Leading a Successful Q&A
To help the Q&A session run smoothly, communicate effectively with the audience. The following techniques will help the audience stay with you:
Audience
You want the audience to be engaged during your speech. Encourage them to ask questions at the end.
- Announce the Q&A session early on to give the audience time to prepare questions. Say something like, “I look forward to answering your questions after I explain my main points. “
- Repeat each question loudly and clearly before answering. If the audience cannot hear the question, they will not understand the answer.
- To take a moment to think about a question, stall with a phrase like, “That’s an interesting question. ” Be careful with this tactic, though—if the speaker praises one question too much, the other audience members may feel insulted if he or she does not give their questions equal praise.
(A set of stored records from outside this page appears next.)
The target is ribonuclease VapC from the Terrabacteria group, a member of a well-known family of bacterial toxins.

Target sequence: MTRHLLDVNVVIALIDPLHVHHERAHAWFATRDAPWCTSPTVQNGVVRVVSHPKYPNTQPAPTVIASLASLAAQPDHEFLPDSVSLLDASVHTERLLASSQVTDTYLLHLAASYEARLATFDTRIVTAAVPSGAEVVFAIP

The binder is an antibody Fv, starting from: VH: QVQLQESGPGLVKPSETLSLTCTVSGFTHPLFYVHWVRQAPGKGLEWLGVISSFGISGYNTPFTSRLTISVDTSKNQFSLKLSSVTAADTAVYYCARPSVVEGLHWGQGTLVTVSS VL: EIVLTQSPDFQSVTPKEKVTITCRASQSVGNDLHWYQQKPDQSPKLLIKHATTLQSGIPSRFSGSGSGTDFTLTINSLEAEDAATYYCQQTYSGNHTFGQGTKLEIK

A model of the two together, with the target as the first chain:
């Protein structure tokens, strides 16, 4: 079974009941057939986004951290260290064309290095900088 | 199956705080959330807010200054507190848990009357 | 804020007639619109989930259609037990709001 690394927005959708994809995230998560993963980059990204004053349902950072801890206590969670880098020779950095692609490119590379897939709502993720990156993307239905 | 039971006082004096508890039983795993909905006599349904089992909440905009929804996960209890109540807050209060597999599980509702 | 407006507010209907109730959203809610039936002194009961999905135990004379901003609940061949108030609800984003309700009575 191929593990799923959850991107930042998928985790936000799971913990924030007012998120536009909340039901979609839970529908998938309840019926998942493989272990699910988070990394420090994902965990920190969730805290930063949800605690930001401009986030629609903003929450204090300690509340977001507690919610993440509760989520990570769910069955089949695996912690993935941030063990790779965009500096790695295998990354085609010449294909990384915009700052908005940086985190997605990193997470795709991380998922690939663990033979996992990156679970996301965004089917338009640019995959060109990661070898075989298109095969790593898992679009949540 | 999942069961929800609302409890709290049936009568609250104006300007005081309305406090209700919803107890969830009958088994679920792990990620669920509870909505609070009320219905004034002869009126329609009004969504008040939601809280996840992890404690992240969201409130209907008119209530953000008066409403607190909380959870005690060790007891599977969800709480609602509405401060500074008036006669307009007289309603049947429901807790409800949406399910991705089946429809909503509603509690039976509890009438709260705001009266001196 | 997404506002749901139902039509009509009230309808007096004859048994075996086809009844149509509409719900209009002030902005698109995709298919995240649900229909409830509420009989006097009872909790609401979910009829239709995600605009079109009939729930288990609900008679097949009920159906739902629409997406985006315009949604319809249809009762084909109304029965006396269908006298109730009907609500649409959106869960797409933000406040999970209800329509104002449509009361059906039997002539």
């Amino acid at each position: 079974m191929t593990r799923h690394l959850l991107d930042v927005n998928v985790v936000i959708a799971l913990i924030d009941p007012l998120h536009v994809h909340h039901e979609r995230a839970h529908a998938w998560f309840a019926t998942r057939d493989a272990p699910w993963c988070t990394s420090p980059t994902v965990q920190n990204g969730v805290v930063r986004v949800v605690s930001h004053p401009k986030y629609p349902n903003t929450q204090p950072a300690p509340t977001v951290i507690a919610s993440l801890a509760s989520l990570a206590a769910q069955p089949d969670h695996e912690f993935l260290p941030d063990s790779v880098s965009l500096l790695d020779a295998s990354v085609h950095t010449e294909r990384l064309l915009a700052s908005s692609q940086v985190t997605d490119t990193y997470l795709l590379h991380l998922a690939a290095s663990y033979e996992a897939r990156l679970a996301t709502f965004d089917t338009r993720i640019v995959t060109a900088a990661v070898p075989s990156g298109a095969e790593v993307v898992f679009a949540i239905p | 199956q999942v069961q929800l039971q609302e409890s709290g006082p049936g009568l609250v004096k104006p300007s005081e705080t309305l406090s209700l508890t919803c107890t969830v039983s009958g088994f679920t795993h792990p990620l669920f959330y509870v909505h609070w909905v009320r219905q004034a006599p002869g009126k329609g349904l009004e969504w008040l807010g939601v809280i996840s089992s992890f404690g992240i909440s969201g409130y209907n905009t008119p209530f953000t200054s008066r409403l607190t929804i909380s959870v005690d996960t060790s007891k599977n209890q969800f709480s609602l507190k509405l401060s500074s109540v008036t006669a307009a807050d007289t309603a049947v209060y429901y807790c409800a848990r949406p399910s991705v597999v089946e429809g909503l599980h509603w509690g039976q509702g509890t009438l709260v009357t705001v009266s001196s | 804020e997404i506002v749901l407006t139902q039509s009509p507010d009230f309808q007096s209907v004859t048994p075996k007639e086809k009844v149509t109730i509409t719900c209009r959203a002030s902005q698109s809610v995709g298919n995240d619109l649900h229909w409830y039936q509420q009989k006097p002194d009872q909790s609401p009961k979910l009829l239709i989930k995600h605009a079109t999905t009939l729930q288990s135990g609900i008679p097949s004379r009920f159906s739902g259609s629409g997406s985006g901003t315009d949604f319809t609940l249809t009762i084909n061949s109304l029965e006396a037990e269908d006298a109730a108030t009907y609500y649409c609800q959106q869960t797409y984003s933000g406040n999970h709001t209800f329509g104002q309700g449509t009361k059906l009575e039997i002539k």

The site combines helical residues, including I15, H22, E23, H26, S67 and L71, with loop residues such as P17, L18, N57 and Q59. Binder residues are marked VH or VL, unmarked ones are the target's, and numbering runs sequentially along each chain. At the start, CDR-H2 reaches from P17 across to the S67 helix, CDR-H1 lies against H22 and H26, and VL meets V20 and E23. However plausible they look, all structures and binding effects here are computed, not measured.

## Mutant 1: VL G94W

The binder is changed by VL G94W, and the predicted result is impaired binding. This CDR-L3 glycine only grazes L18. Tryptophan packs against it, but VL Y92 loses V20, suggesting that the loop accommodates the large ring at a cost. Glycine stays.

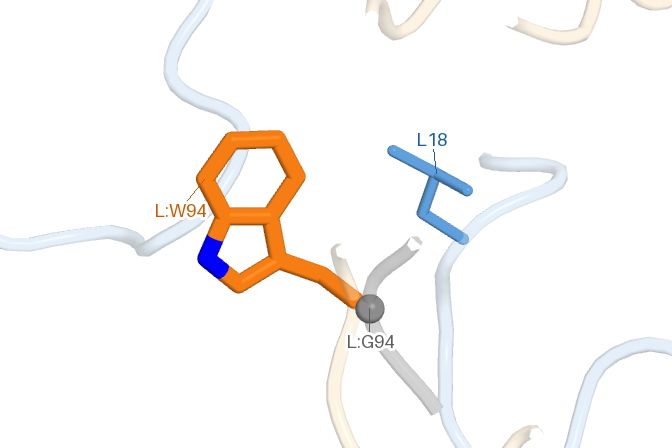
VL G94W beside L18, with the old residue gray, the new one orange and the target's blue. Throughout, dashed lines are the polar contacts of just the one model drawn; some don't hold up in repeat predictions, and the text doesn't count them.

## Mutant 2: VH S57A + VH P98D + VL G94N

- If someone asks a yes-or-no question, keep the answer simple. Otherwise, try to say something beyond a curt one-word answer. Do not give the impression of dismissing audience members or discouraging questions.
- There is no such thing as a bad question. This may not actually be true, but public speakers should pretend it is! Do not embarrass anyone asking a question; it could create a negative atmosphere in which others are too uncomfortable to ask questions.
The Unfamiliar Question
Many speakers get flustered when an unfamiliar question comes up. Public speakers should prepare so they do not panic if someone asks this type of question. It is impossible to read every paper or know every name that may come up. Speakers who accept that fact can make unfamiliar questions work in their favor by demonstrating humility and interest in learning new things; do not forget that speakers are allowed to ask questions too! Furthermore, in the case of unfamiliar material, the questioner may be relying on false information or unfounded assumptions, and it would be a mistake to accept the information without understanding the context.
Controversial or Unconventional Questions
If someone asks a question that relies on inappropriate ideas or assumptions, the speaker should find a polite way to distance him- or herself from that perspective before answering the question. Otherwise, the audience may assume the speaker shares the questioner’s offensive opinion.